The evidence is mixed about John Kerry’s success in advancing that kind of “pro-growth, pro-opportunity” message; he often did, but the campaign’s obsession with job loss numbers and outsourcing may have narrowed it a bit too much for parts of the country (e.g., Florida and the Southwest, and even some parts of Ohio) that were doing relatively well. But in any event, the predictable losses among high earners make it that much more important that Democrats come to grips with the cultural and security issues–the non-economic “populist” issues, if you will–which kept so many downscale voters from supporting Democrats in both 2000 and 2004.
Dr. Donkey himself, Ruy Teixeira, is putting the gradually-refined-towards-truth exit polls under the surgeon’s knife in recent posts, and is coming up with some important findings, though none of them are that surprising.
You should read all his stuff, but the bottom line is that Bush’s biggest improvements over his 2000 performance were among women, especially married women, and especially white working class women, and senior women. And although there remains some methodology-based arguments about the Hispanic vote, it’s pretty clear Bush made gains there, too, despite a variety of pre-election polls showing Kerry running about as well as Gore.
Hmmmm. Married women, seniors, Hispanics–geez, weren’t these precisely the three categories that Karl Rove’s original 2004 “swing voter” strategy focused on?
I mention this because I am one of the Democrats who heaped scorn on this strategy during most of the last year. I suggested that because No Child Left Behind (aimed at married women), an Rx Drug Benefit (Bush’s candy for seniors) and a guest worker proposal (supposedly magic among Hispanics) all seemed to have failed as popular initiatives, Rove had to shift to a different strategy of revving up his conservative base and demonizing Kerry.
Post-election, Rove and other conservatives are explaining Bush’s success as attributable to cultural and national security issues. So it makes you wonder: was this Rove’s intention all along? Did he simply adopt a different strategy aimed at the same targets? Or did he just get lucky? And in any event, does this mean that in the future Rove will stop manipulating administration policy in the pursuit of voter categories and just rely on cultural issues and pure viciousness in promoting the GOP’s political fortunes?
I guess we’ll soon see.
The DLC held its official post-election event today, entitled “The Road Back,” with Ron Brownstein, Donna Brazile, Doug Sosnik, Sen. Blanche Lincoln, and our own Al From and Will Marshall, with Bruce Reed as toastmaster and moderator. It will be aired on CSPAN tonight at 9:15 EST.
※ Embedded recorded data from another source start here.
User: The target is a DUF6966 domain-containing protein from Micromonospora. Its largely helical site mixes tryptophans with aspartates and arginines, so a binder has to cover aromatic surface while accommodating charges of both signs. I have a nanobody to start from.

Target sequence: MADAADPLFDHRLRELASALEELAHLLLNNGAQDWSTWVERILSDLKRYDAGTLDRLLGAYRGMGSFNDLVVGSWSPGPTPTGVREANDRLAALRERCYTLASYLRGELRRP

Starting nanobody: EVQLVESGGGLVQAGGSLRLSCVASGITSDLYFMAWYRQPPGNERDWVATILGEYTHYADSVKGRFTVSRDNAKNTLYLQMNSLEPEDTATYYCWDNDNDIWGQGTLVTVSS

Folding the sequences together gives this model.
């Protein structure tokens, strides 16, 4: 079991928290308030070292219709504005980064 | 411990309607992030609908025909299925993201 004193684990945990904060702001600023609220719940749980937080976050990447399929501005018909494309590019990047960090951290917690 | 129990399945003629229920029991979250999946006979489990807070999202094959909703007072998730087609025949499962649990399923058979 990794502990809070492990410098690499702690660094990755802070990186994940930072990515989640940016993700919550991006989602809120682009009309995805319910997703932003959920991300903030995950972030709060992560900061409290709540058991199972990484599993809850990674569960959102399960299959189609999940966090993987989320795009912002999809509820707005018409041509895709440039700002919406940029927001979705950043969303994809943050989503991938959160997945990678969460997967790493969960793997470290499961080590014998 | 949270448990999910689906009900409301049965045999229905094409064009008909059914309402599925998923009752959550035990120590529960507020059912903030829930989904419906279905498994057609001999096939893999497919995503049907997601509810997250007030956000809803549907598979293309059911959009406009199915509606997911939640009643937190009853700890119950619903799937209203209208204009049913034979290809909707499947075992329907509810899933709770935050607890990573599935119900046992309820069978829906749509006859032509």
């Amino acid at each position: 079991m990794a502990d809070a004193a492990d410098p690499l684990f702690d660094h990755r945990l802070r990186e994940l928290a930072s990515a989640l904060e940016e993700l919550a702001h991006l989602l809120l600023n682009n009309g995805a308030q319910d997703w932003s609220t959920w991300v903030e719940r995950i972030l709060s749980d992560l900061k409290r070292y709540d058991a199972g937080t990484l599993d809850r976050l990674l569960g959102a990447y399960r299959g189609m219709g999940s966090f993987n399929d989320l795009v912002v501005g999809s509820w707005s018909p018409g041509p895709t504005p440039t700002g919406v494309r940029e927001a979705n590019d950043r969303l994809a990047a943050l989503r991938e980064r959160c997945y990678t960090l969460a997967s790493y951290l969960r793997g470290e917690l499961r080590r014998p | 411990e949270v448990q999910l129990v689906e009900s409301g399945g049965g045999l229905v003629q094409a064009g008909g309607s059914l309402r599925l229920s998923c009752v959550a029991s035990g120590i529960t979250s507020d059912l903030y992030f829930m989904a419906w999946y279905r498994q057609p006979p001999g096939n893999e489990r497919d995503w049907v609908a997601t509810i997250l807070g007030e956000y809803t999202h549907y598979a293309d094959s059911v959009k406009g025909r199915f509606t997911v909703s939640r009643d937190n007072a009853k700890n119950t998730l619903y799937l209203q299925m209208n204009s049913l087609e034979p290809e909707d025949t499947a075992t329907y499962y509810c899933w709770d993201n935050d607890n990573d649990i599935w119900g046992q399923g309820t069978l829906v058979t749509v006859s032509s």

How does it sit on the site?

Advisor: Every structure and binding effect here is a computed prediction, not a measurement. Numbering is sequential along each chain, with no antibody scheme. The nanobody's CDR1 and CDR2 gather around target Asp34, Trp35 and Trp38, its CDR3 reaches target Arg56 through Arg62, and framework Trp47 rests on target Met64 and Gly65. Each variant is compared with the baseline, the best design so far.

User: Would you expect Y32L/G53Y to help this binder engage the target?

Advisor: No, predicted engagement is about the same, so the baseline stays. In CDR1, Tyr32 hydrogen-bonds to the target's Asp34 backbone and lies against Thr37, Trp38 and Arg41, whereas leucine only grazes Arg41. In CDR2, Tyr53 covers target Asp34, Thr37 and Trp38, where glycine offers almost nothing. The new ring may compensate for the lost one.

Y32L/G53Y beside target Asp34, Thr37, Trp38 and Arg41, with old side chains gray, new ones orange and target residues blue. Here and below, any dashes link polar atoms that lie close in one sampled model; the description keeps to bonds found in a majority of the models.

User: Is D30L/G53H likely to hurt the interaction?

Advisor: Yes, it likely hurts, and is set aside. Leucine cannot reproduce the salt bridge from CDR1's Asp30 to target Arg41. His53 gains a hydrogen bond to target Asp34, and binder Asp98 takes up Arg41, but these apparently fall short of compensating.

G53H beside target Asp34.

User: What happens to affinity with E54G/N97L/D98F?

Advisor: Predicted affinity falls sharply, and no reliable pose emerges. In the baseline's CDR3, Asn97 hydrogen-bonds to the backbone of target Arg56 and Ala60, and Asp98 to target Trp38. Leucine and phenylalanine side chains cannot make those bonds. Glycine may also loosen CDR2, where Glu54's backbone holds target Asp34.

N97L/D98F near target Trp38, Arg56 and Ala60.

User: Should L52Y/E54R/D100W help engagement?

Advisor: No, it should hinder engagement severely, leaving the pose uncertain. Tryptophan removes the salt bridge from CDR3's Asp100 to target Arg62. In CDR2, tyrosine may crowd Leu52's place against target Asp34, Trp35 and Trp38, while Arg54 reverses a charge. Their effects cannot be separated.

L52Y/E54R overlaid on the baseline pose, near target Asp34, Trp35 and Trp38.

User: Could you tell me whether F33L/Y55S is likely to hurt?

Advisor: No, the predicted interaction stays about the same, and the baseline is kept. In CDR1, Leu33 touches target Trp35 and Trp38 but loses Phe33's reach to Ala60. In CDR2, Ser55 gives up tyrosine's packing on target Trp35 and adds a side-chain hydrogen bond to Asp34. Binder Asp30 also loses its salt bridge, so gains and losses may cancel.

If you are so inclined, you can stay tuned to CSPAN for a replay of this morning’s Washington Journal, where the entertaining but fundamentally misguided Thomas Frank argues that Democrats can trump cultural issues by coming out for public ownership of grain elevators and free coinage of silver at a 16-1 ratio. (Yes, that’s a parody of Frank’s argument, but so, too are all the insults he’s hurled at New Democrats lately). And for reviews of the entertaining but fundamentally misguided Frank book, What’s the Matter With Kansas?, which has vaulted him into the ranks of Washington Punditry, you can go here and here.
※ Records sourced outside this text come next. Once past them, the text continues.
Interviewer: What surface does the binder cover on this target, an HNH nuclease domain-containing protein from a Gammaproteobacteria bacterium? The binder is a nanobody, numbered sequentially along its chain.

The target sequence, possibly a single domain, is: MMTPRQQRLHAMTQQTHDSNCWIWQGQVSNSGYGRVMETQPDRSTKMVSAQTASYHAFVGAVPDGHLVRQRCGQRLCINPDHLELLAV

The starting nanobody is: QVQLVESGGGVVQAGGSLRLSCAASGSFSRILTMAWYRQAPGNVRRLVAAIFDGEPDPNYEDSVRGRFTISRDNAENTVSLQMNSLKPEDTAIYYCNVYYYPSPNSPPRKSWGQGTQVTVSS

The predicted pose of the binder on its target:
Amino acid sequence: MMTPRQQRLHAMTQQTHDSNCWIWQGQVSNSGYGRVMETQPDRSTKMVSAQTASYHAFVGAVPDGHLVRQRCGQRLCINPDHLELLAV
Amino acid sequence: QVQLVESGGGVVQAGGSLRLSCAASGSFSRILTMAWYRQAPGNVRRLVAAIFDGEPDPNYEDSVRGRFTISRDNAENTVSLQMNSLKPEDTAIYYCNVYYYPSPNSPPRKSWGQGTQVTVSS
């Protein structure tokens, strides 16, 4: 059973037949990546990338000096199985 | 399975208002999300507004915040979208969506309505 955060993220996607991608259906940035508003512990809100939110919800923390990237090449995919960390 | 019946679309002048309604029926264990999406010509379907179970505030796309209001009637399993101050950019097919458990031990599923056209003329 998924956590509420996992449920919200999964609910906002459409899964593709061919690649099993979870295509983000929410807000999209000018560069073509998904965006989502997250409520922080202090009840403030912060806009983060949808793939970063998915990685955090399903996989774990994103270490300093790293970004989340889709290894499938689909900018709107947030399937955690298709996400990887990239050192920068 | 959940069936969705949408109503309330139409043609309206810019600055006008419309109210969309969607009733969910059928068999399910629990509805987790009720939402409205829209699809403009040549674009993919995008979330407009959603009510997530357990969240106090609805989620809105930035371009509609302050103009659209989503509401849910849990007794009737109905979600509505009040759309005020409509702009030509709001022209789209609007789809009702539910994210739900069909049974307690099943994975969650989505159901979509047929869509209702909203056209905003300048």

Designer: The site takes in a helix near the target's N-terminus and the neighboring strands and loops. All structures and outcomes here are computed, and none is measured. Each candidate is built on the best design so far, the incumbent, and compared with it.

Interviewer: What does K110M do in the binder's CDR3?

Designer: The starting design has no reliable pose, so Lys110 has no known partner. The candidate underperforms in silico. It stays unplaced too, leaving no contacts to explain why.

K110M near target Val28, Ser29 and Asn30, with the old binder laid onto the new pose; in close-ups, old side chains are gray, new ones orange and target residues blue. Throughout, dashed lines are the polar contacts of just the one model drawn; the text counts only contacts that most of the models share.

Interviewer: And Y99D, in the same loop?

It’s been a busy day around the ol’ DLC Corral, so I haven’t been in posting distance until now. You might enjoy today’s New Dem Daily about the greater meaning of the frantic conservative effort to purge Sen. Arlen Specter (R-PA) from his seniority-destined chairmanship of the Judiciary Committee. It’s a must-read for those who get a kick out of watching Rick Santorum experience an acute case of political indigestion.